Часть 4. Набоков, или Воскресение романтизма [574]
Интертекстуальная экспозиция
Во вступлении к своей замечательной и недавно переизданной книге о «писателе Сирине» А. А. Долинин справедливо отметил, что «русский Набоков, несмотря на единый для всего его творчества комплекс тем и повествовательных приемов, требует особого рассмотрения» и что его «романы и рассказы до предела насыщены цитатами, реминисценциями, пародиями и прочими откликами как на „наследие отцов“, от Пушкина до акмеистов, так и на творчество современников»[575]
. «Показательно, что, много занимаясь в Крыму стиховедческим анализом метрики по схемам Андрея Белого, – констатирует исследователь, – Набоков не проанализировал ни одного стихотворения Серебряного века, ограничившись исключительно классикой – Жуковским, Баратынским, Лермонтовым и др. <…> Набоков только в 1918–1919 гг. подступает к изучению самых азов модернистской литературы»[576].Добавим, что перечисленная здесь русская «классика» на деле сводилась именно к романтизму, в котором писатель был укоренен[577]
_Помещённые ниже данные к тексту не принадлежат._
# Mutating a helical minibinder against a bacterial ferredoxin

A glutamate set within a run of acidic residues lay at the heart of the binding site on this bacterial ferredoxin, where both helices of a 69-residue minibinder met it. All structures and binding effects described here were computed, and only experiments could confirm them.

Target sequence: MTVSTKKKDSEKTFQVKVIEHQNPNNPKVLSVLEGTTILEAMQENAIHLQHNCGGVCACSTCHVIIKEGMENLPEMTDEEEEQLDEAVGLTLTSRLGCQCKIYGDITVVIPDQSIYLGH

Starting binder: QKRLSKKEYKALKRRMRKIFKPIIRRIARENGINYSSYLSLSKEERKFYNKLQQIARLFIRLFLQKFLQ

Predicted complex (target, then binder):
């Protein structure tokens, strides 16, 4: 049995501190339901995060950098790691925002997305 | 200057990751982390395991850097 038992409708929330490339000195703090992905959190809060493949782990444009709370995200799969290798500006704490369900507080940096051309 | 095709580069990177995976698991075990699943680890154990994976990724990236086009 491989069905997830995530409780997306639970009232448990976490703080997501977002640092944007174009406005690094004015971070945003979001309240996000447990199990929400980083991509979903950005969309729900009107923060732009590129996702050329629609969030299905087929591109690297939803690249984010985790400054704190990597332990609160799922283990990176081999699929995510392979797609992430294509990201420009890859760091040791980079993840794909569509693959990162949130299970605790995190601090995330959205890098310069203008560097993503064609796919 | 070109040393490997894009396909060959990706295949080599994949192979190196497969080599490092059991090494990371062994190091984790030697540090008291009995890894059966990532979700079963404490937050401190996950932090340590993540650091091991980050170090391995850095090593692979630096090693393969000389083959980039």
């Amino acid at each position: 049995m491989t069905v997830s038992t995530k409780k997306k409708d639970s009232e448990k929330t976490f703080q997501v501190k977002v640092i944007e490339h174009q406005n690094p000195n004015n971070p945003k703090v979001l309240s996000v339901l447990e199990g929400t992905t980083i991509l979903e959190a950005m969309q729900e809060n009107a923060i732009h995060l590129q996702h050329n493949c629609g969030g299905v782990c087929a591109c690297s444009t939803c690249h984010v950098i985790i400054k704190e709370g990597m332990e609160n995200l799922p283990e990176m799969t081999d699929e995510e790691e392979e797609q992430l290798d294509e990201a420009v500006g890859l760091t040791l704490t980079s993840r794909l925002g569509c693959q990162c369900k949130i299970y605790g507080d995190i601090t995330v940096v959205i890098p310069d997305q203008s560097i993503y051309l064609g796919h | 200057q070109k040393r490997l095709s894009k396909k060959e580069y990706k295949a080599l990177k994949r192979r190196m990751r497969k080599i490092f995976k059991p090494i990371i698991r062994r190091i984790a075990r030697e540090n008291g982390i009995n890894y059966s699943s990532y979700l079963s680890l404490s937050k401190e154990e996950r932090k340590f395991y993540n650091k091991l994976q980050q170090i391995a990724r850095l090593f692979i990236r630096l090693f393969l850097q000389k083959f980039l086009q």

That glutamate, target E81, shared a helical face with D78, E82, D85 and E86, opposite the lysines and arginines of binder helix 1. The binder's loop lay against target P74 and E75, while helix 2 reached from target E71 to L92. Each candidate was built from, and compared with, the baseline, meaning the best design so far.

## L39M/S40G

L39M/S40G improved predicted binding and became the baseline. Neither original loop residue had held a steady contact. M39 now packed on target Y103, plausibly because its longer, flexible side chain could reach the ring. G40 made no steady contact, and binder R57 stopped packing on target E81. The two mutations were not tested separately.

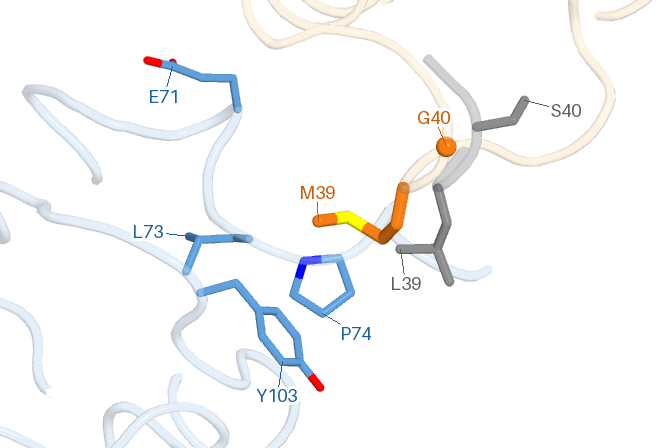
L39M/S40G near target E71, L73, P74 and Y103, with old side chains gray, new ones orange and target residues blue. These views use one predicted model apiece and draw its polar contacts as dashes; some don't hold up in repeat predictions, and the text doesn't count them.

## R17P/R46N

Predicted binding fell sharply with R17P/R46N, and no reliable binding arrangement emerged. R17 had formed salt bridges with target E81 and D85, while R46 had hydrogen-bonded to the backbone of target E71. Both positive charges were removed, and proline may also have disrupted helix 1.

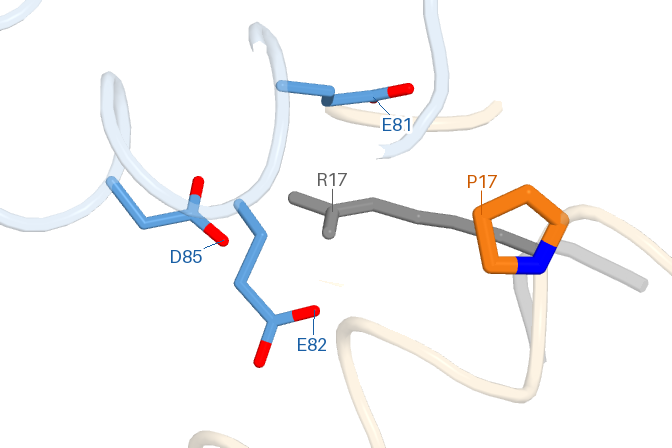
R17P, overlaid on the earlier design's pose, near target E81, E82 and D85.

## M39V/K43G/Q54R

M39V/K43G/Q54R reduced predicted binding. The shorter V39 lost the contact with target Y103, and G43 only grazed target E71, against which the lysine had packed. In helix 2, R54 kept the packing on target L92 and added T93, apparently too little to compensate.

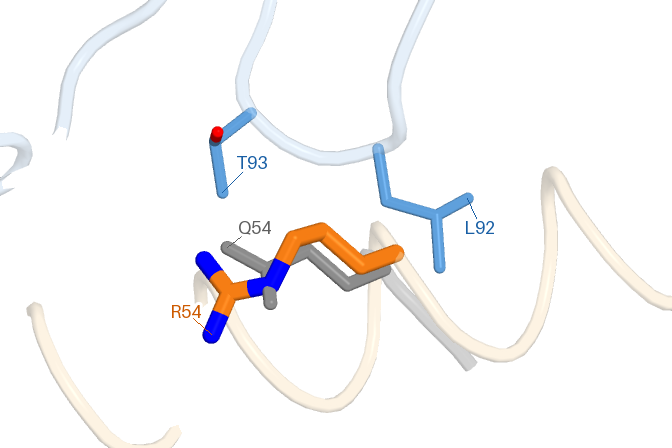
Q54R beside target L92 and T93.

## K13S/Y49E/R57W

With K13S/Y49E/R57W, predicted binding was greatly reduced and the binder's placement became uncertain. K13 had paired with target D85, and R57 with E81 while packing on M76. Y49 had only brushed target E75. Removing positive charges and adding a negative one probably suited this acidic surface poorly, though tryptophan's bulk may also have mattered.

и который он сумел всесторонне обогатить – разумеется, с оглядкой и на так называемый британский неоромантизм приключенческого типа (Р. Л. Стивенсон, А. Конан-Дойл, Г. Р. Хаггард и пр.), а с другой стороны – на мировые шедевры наподобие «Мадам Бовари» Г. Флобера, характерно названной им «наиболее романтической» – «the most romantic» – из «сказок», разбиравшихся им в качестве преподавателя[578].Спору нет, разноплановое воздействие русской словесности на Сирина было уже ярко продемонстрировано многими набоковедами – и тем не менее его интертекстуальная карта по-прежнему пестрит белыми пятнами. В настоящей главе спектр предполагаемых влияний или перекличек будет по возможности расширен – а вместе с тем ограничен русской стадией Набокова.
Пушкинская пора, то есть собственно романтическая фаза отечественной словесности, включая ее массовый фон, привлекала к себе напряженное внимание писателя, особенно в контексте его филологических штудий, – и, разумеется, отозвалась за их рамками. Как известно, одушевленные реминисценции Золотого века встречались у него в изобилии, причем еще до «Приглашения на казнь», «Дара», книги о Гоголе и комментариев к «Евгению Онегину»: Рылеев и Куницын (гость поэта Подтягина) в «Машеньке» (1926), Розен-секундант и Туманский-дуэлянт – в рассказе 1931 года «Лебеда», где они втянуты были в силовое поле набоковского клана – наряду с Корфом (он же «роковой брюнет» в «Соглядатае»), Шишковым и др. (см. комментарий Ю. Левинга к рассказу «Обида» (3: 783–784). Сменив фабульные роли, Розен с Туманским воскресают в «Защите Лужина». А в «Красавице» (1934) Розен (некий барон Р.) сам вызывает «хама» на дуэль. В то же время наследие Золотого века Набоков сочетает с многоликим неоромантизмом последующей русской поэзии, в том или ином объеме захватившим и модернистов, и авангард.
В постсимволистской советской прозе 1920-х – начала 1930-х годов состоялся великолепный реванш романтизма, запечатлевший себя в произведениях А. Н. Толстого, Ю. К. Олеши, И. Э. Бабеля, А. С. Грина и других авторов, со временем, однако, полностью прирученных либо растоптанных властью. Е. Д. Толстая с исчерпывающей убедительностью продемонстрировала то ревнивое и пристальное внимание, с которым Сирин следил, например, за эволюцией А. Н. Толстого (в частности, в обличье казенного писателя Новодворцева из «Рождественского рассказа»), при том, что
путь, проложенный Толстым, – путь к остросюжетному, фантастическому повествованию с постсимволистской мифопоэтической техникой, путь, альтернативный бунинскому, возможно, привлекал Набокова своей дерзкой современностью[579]
.В силу чисто биографических обстоятельств он сохранил в эмиграции еще более тесную связь с отечественным изводом романтики, чем его современники, оставшиеся в СССР, но при этом еще энергичнее способствовал его обновлению.